On the other hand, distros are invested in a huge set of packages as well as support for third-party (often non-free) software, all of which are presently linked with glibc. I think musl is a lot more interesting right now to new and upcoming distros that are looking for a fresh start with less baggage than as a migration path for the big distros with major user/customer bases, at least in the short term. In the long term, who knows what will happen... :-)
The musl figures may be somewhat outdated since musl is developing rather quickly. With regards to the others, the main thing that's outdated is the size of glibc. It's considerably larger now. :-)
A lot of this page dates back to a few years back when glibc had severe bugs in its maintainer, and the eglibc branch/fork was the better choice. Regardless, given the commonalities of the codebases, it's doubtful that the numbers between glibc and eglibc are going to be much different.

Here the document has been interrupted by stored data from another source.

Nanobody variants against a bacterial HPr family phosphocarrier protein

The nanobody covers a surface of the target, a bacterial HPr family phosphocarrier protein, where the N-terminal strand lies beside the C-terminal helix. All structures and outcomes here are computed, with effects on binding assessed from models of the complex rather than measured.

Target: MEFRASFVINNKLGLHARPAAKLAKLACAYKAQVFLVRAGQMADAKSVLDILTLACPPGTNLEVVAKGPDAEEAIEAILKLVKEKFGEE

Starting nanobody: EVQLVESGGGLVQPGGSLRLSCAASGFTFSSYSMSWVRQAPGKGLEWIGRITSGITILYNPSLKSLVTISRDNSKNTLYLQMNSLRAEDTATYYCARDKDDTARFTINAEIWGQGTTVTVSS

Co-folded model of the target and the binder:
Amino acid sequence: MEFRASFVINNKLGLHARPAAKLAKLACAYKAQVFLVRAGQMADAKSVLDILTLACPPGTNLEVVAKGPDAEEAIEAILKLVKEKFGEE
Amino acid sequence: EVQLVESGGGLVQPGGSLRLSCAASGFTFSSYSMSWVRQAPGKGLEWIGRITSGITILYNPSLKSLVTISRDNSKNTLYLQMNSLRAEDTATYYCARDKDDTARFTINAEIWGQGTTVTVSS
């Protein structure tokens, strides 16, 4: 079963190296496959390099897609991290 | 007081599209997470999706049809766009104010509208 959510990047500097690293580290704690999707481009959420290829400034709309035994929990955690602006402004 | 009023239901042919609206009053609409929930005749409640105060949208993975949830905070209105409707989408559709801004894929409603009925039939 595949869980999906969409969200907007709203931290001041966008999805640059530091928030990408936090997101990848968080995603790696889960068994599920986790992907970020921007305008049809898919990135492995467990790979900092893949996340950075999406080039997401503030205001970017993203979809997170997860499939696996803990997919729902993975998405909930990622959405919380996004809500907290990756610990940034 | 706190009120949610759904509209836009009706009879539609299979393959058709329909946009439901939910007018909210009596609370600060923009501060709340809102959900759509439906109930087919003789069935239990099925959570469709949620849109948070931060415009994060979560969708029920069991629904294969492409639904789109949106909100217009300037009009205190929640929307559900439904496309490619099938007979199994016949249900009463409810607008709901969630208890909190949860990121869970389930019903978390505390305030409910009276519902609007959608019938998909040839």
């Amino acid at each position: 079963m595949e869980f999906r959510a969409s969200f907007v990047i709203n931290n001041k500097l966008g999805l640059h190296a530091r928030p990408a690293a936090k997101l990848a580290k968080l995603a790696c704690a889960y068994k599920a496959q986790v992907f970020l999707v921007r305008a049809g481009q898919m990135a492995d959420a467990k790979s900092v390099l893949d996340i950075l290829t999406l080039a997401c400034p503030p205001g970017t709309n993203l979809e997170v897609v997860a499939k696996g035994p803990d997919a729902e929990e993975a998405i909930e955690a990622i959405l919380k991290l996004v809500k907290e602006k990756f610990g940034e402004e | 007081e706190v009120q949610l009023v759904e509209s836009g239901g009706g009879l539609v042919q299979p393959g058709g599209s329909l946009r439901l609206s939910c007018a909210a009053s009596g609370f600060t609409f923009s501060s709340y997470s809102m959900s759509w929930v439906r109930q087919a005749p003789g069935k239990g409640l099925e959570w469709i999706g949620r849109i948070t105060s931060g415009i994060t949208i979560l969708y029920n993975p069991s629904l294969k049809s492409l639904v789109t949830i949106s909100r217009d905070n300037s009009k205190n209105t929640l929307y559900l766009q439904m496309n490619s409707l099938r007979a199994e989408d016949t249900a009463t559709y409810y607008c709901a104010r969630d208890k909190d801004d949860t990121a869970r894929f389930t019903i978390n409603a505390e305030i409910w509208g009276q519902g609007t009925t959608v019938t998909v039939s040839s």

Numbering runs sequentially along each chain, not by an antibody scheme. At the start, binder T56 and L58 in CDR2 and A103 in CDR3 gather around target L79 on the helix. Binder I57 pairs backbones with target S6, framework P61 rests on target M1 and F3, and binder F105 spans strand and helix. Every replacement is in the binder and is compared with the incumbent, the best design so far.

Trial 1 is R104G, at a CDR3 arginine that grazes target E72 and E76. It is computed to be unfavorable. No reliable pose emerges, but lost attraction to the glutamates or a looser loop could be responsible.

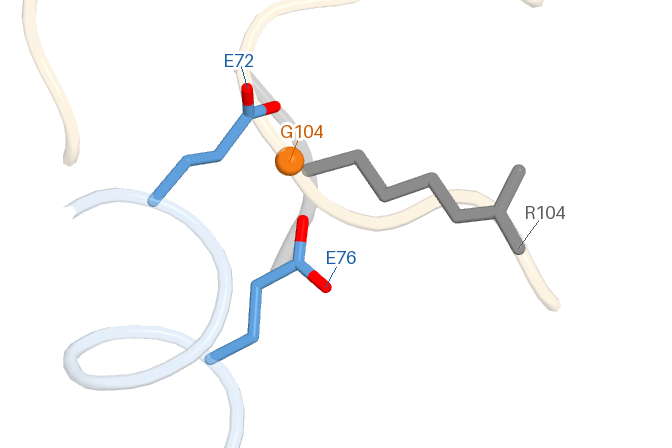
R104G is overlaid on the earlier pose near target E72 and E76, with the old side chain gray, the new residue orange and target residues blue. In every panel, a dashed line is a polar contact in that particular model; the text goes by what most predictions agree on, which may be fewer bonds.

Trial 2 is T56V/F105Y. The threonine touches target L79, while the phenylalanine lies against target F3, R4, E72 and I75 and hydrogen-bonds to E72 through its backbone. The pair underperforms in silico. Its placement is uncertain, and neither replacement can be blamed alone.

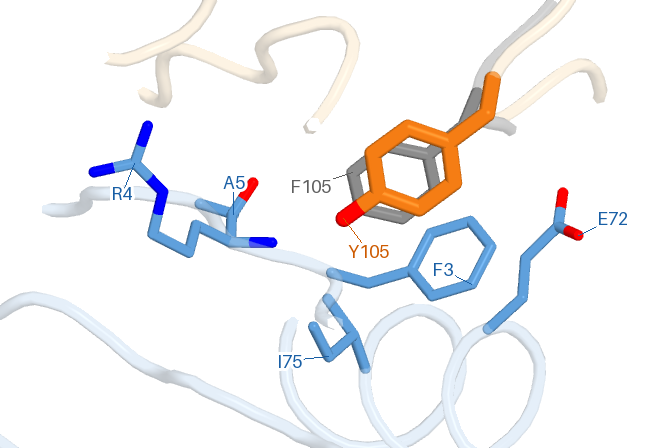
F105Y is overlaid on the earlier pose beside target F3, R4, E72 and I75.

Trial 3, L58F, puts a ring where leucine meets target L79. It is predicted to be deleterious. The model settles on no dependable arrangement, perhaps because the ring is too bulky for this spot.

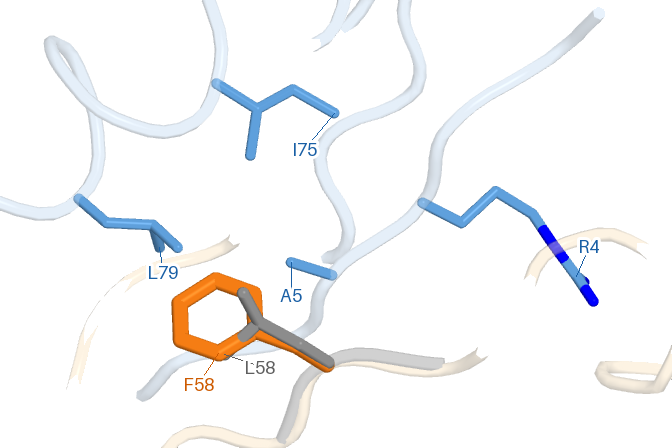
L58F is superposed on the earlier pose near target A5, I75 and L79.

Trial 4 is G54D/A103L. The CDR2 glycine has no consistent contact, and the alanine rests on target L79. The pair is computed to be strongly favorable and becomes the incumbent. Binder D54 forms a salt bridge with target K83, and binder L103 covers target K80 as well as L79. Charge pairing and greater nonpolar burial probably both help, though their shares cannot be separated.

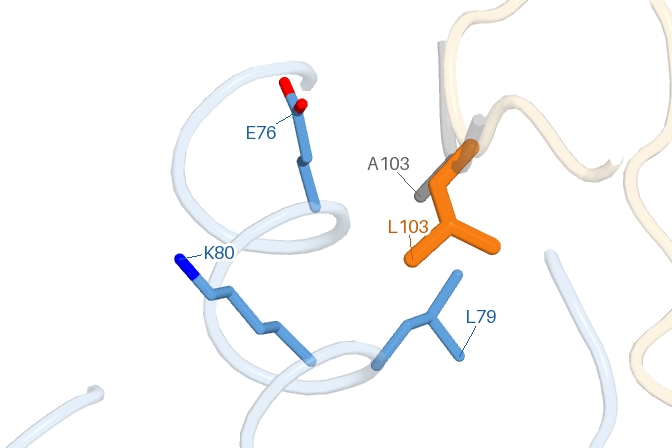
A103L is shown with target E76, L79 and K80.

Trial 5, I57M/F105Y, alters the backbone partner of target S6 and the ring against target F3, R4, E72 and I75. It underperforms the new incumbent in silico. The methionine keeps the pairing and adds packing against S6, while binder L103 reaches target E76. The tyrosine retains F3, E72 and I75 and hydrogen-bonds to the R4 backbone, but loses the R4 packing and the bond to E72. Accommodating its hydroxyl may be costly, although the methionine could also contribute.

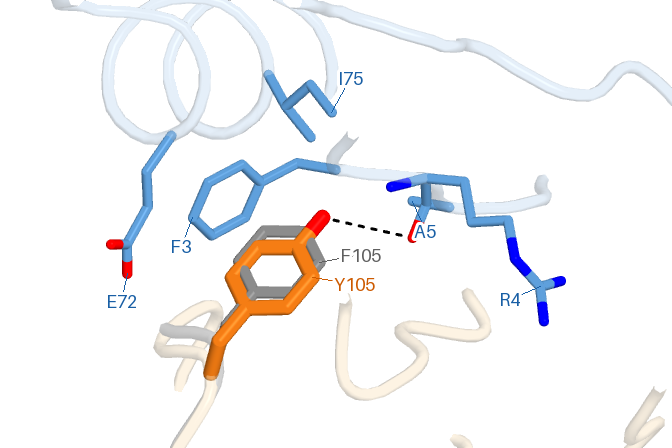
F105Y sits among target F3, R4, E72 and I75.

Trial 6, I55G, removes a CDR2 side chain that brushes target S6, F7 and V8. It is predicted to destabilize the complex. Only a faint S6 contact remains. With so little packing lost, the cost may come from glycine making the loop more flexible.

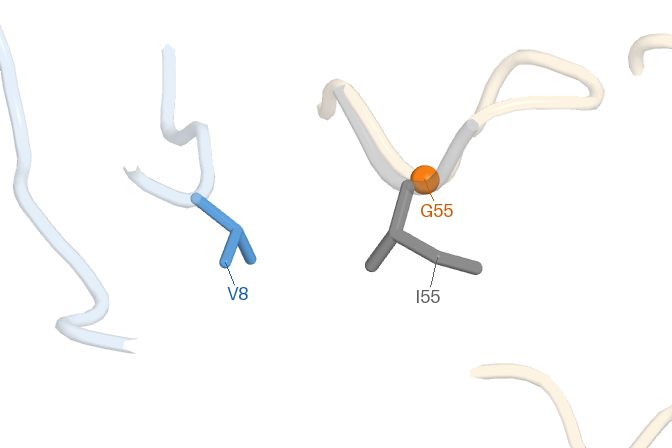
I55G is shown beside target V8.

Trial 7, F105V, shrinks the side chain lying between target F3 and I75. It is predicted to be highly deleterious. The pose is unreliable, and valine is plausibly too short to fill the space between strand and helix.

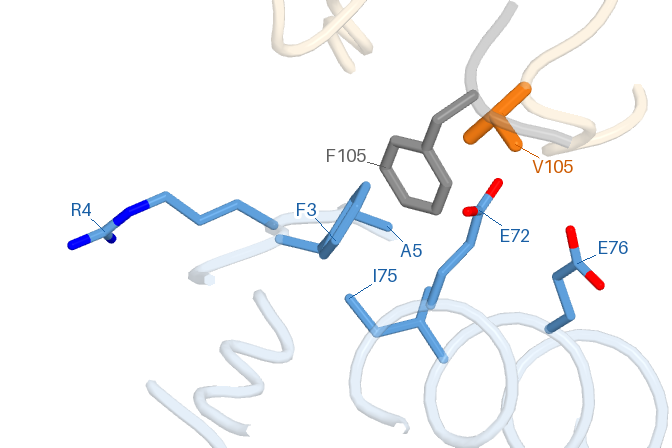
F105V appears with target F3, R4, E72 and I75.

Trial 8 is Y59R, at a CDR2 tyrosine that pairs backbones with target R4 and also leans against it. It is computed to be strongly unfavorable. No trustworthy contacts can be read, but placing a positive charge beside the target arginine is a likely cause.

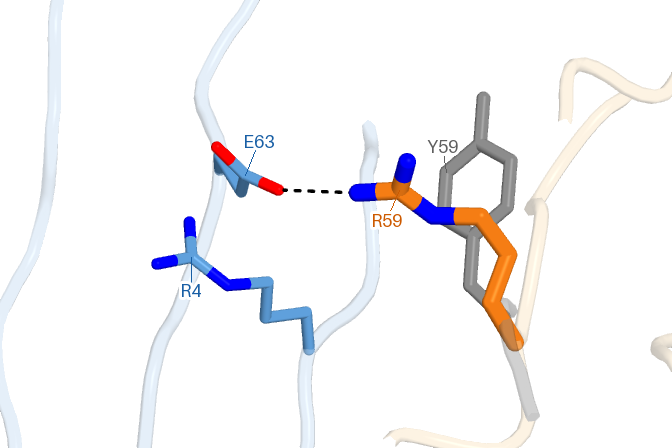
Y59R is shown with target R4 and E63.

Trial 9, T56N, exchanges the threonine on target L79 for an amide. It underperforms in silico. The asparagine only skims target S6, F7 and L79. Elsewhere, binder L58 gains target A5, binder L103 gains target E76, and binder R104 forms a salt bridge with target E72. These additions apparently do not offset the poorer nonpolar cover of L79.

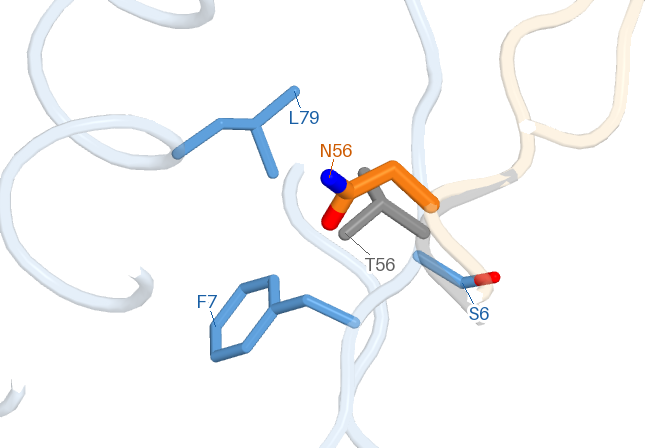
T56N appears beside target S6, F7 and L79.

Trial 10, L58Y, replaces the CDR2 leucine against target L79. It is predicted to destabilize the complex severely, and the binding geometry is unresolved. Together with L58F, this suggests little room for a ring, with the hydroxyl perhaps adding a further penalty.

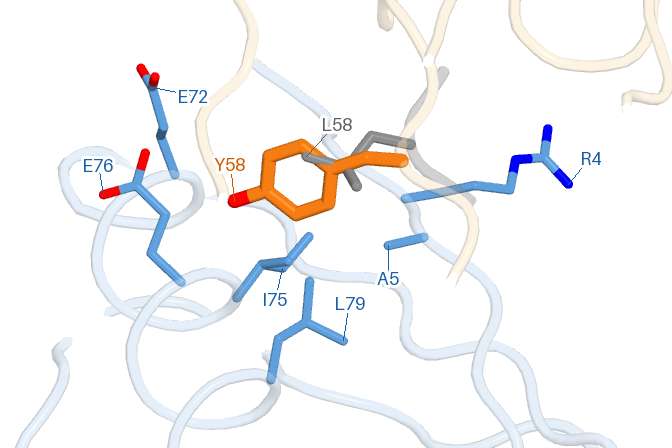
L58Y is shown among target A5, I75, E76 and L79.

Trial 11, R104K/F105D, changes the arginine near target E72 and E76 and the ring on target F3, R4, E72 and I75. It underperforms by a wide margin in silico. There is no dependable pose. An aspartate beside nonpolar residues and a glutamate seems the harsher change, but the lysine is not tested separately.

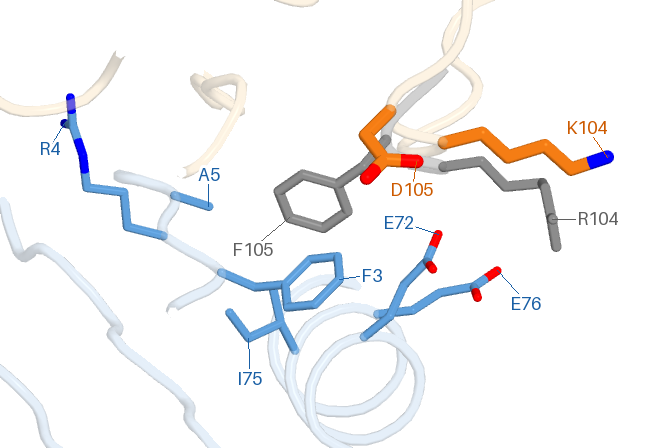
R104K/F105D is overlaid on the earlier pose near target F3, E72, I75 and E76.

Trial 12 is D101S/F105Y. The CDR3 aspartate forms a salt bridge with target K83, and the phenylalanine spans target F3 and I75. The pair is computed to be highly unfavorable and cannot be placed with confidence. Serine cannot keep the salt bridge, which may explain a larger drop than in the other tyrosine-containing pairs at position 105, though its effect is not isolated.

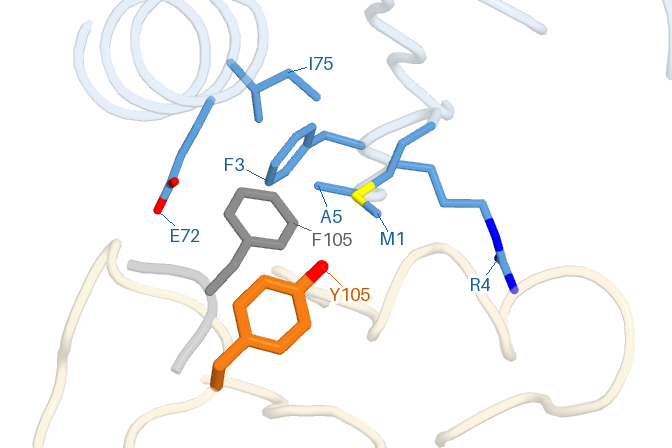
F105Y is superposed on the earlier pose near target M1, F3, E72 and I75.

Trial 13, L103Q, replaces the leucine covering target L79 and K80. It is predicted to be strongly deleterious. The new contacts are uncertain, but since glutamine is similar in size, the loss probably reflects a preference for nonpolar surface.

eglibc has slowly been merged upstream for the last 2 years. The next eglibc release (2.19) not only will be the last, but it's recommended to use glibc instead unless there's specific need:
> I have now set up the EGLIBC 2.19 branch. This is the last EGLIBC release branch; unless you are relying on changes in EGLIBC relative to glibc that have not been merged to glibc, you are advised to use glibc 2.19 branch instead of EGLIBC 2.19 branch. If you are relying
on such changes, listed below, you should plan to contribute such features to glibc so you can cease using EGLIBC
I don't see anything to suggest that Arch uses eglibc. The glibc package in the repos is clearly the original glibc (look at the name, package URL, and build config) and there is no other package named "eglibc". Also, a very recent forum post[1] implies eglibc is not the standard.
Wikipedia says[2] that Arch uses eglibc, but their source is the eglibc website home page and I find no such claim on the entire site. I can't find anything about eglibc on the Arch mailing list, either.
Yeah, you're right, I can't find anything saying Arch is using eglibc either. I did get my information on it from that Wikipedia article, I guess I should have checked the citations.
Hmmm. I can see you're frustrated, but it's coming out sounding like you feel entitled to other's free work.
Perhaps if you feel the need you could use the author's benchsuite at http://www.etalabs.net/libc-bench.html to test GNU libc and share the results with everyone.
But then one needs to understand the background of how and why dietlibc came to be: its original author used to work for a German company developing digital TV set-top boxes and receivers, based on Linux and technologies like DirectFB, so obviously supporting their requirements and optimizing for size aggressively, even if some functionality is non-conformant, has always been a priority.
Full disclosure: I contributed a few patches to dietlibc.